Free Energy of Embedded Polytropes[edit]

Part I: Synopsis	Part II: Truncated Polytropes	Part III: Free-Energy of Bipolytropes
		IIIA: Focus on (5, 1) Bipolytropes	IIIB: Focus on (0, 0) Bipolytropes	IIIC: Overview

Free-Energy of Truncated Polytropes[edit]

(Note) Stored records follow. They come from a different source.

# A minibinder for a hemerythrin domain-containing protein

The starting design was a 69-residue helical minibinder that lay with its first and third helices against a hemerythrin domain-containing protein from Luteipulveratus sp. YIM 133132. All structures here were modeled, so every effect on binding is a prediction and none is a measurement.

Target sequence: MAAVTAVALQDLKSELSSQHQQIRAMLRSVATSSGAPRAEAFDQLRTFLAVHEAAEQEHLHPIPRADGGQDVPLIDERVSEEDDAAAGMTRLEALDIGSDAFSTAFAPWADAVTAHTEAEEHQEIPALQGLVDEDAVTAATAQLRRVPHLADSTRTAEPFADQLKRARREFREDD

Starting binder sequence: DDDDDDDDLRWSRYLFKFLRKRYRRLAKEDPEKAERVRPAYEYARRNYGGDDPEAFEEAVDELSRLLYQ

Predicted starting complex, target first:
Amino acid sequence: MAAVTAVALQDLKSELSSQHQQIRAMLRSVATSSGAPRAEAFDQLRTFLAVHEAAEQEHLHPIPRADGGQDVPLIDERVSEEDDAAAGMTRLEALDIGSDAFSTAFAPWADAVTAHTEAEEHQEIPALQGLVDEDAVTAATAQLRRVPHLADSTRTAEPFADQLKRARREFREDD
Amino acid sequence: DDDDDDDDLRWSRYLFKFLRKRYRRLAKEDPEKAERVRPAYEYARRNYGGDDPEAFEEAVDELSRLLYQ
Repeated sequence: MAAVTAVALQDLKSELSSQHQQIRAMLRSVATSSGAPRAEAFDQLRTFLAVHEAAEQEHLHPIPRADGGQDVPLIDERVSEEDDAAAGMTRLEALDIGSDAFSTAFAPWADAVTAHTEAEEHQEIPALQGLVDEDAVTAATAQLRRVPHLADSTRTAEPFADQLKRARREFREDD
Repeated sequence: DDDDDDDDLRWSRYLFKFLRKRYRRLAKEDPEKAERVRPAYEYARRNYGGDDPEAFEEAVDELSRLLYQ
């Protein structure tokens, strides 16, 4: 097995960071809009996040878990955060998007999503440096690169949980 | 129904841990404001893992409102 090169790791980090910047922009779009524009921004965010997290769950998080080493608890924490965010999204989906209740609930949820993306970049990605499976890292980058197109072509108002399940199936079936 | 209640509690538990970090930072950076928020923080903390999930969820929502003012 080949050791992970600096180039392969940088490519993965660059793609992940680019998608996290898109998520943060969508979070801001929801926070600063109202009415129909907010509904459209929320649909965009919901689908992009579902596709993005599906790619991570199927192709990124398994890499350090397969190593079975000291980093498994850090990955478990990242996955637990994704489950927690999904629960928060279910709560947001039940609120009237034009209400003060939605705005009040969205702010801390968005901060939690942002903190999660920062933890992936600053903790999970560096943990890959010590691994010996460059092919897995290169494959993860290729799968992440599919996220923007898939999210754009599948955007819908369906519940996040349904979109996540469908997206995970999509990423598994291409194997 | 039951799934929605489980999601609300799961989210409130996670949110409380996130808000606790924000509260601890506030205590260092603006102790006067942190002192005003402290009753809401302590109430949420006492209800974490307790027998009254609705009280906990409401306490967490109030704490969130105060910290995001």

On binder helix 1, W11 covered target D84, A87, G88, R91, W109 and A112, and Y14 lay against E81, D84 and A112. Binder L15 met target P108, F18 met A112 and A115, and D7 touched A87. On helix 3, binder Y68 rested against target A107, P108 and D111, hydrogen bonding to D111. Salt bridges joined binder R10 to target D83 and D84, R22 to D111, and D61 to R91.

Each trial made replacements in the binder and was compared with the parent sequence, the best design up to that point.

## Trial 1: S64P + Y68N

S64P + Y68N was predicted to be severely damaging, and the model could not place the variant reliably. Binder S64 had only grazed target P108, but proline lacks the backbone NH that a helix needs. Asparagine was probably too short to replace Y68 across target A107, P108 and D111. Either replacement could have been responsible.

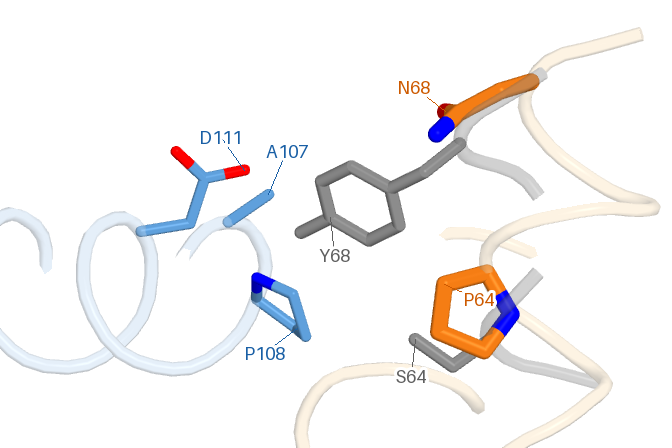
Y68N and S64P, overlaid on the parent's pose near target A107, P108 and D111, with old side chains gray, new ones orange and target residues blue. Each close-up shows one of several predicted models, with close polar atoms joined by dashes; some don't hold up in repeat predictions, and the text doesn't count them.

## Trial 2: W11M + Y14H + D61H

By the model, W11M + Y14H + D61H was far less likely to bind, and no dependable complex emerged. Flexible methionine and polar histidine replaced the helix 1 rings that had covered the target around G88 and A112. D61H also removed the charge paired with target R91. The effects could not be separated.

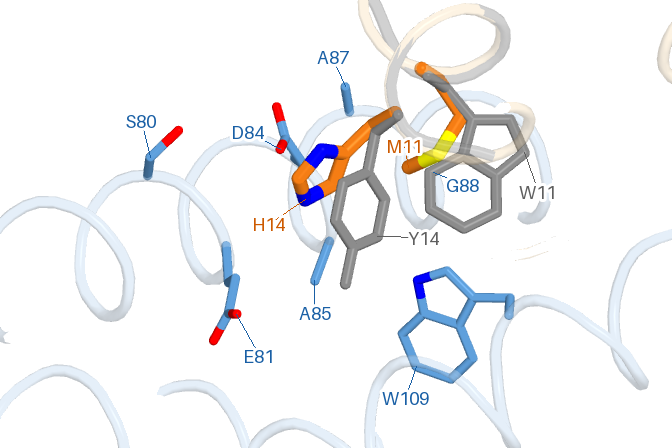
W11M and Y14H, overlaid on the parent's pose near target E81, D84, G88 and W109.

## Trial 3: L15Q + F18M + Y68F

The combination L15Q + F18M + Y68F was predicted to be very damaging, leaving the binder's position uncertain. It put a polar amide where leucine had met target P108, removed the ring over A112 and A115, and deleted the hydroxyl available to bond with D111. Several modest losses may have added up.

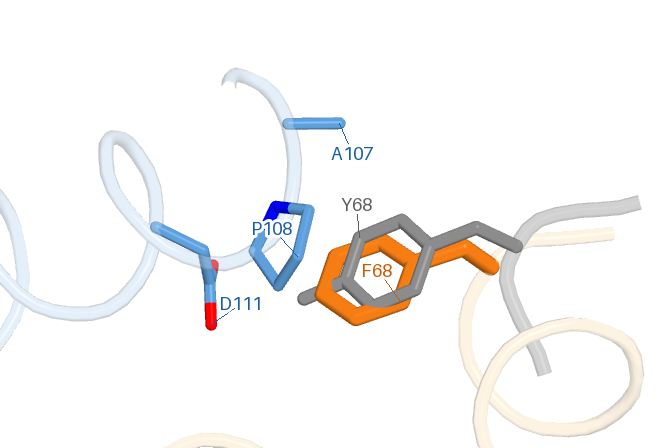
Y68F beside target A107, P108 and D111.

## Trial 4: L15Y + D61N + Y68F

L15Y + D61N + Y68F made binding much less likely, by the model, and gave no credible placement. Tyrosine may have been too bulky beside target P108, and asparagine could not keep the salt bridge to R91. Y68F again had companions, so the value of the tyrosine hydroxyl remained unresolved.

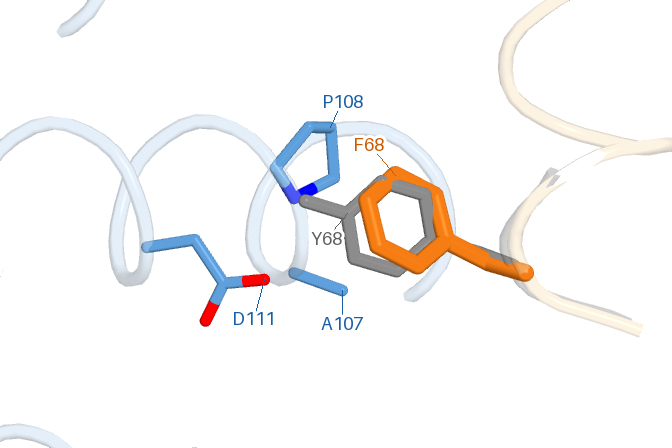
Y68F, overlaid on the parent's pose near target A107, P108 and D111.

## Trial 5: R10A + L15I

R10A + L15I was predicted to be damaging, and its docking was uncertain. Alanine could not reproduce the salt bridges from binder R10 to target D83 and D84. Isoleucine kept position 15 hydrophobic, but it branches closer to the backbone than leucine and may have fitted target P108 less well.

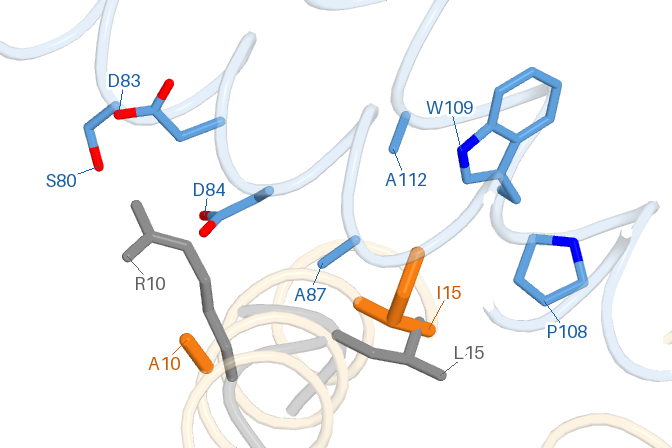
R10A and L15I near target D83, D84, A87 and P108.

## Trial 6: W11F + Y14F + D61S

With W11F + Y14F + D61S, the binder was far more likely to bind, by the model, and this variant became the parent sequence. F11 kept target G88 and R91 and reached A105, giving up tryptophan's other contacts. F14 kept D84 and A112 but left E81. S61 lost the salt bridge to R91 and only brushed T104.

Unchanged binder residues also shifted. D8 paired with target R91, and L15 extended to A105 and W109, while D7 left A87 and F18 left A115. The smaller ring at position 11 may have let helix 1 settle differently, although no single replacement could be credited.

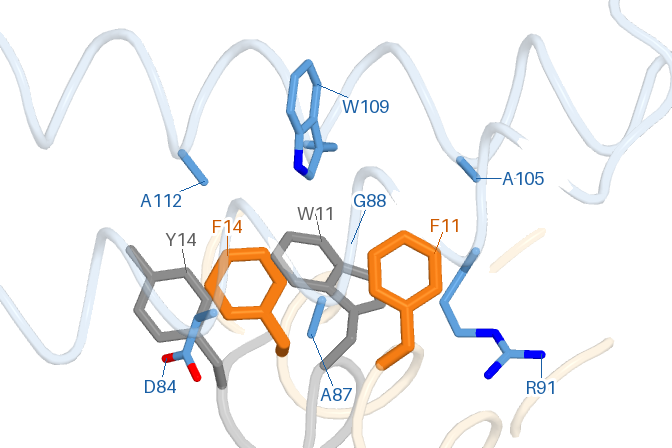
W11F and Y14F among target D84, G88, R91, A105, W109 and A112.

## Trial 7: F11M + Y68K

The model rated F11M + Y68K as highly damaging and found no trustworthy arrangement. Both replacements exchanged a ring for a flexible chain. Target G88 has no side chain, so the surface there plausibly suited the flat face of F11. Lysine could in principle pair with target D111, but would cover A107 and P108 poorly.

In this case, the Gibbs-like free energy is given by the sum of three separate energies,

$𝔊$	$=$	$W_{g r a v} + 𝔖_{t h e r m} + P_{e} V$
	$=$	$- 3 𝒜 [\frac{G M^{2}}{R}] + n ℬ [\frac{K M^{(n + 1) / n}}{R^{3 / n}}] + \frac{4 π}{3} \cdot P_{e} R^{3},$

where the constants,

$𝒜 \equiv \frac{1}{5} \cdot \frac{{\tilde{𝔣}}_{W}}{{\tilde{𝔣}}_{M}^{2}}$

and

$ℬ \equiv (\frac{4 π}{3})^{- 1 / n} \frac{{\tilde{𝔣}}_{A}}{{\tilde{𝔣}}_{M}^{(n + 1) / n}},$

and, as derived elsewhere,

Structural Form Factors for Pressure-Truncated Polytropes $(n \neq 5)$

${\tilde{𝔣}}_{M}$	$=$	$(- \frac{3 {\tilde{θ}}^{'}}{\tilde{ξ}})$
${\tilde{𝔣}}_{W}$	$=$	$\frac{3 \cdot 5}{(5 - n) {\tilde{ξ}}^{2}} [{\tilde{θ}}^{n + 1} + 3 ({\tilde{θ}}^{'})^{2} - {\tilde{𝔣}}_{M} \tilde{θ}]$
${\tilde{𝔣}}_{A}$	$=$	$\frac{1}{(5 - n)} {6 {\tilde{θ}}^{n + 1} + (n + 1) [3 ({\tilde{θ}}^{'})^{2} - {\tilde{𝔣}}_{M} \tilde{θ}]}$

As we have shown separately, for the singular case of $n = 5$ ,

$𝔣_{M}$	$=$	$(1 + ℓ^{2})^{- 3 / 2}$
$𝔣_{W}$	$=$	$\frac{5}{2^{4}} \cdot ℓ^{- 5} [ℓ (ℓ^{4} - \frac{8}{3} ℓ^{2} - 1) (1 + ℓ^{2})^{- 3} + \tan^{- 1} (ℓ)]$
$𝔣_{A}$	$=$	$\frac{3}{2^{3}} ℓ^{- 3} [\tan^{- 1} (ℓ) + ℓ (ℓ^{2} - 1) (1 + ℓ^{2})^{- 2}]$

where, $ℓ \equiv \tilde{ξ} / \sqrt{3}$

In general, then, the warped free-energy surface drapes across a four-dimensional parameter "plane" such that,

$𝔊$

$=$

$𝔊 (R, K, M, P_{e}) .$

In order to effectively visualize the structure of this free-energy surface, we will reduce the parameter space from four to two, in two separate ways: First, we will hold constant the parameter pair, $(K, M)$ ; giving a nod to Kimura's (1981b) nomenclature, we will refer to the resulting function, $𝔊_{K, M} (R, P_{e})$ , as a "Case M" free-energy surface because the mass is being held constant. Second, we will hold constant the parameter pair, $(K, P_{e})$ , and examine the resulting "Case P" free-energy surface, $𝔊_{K, P_{e}} (R, M)$ .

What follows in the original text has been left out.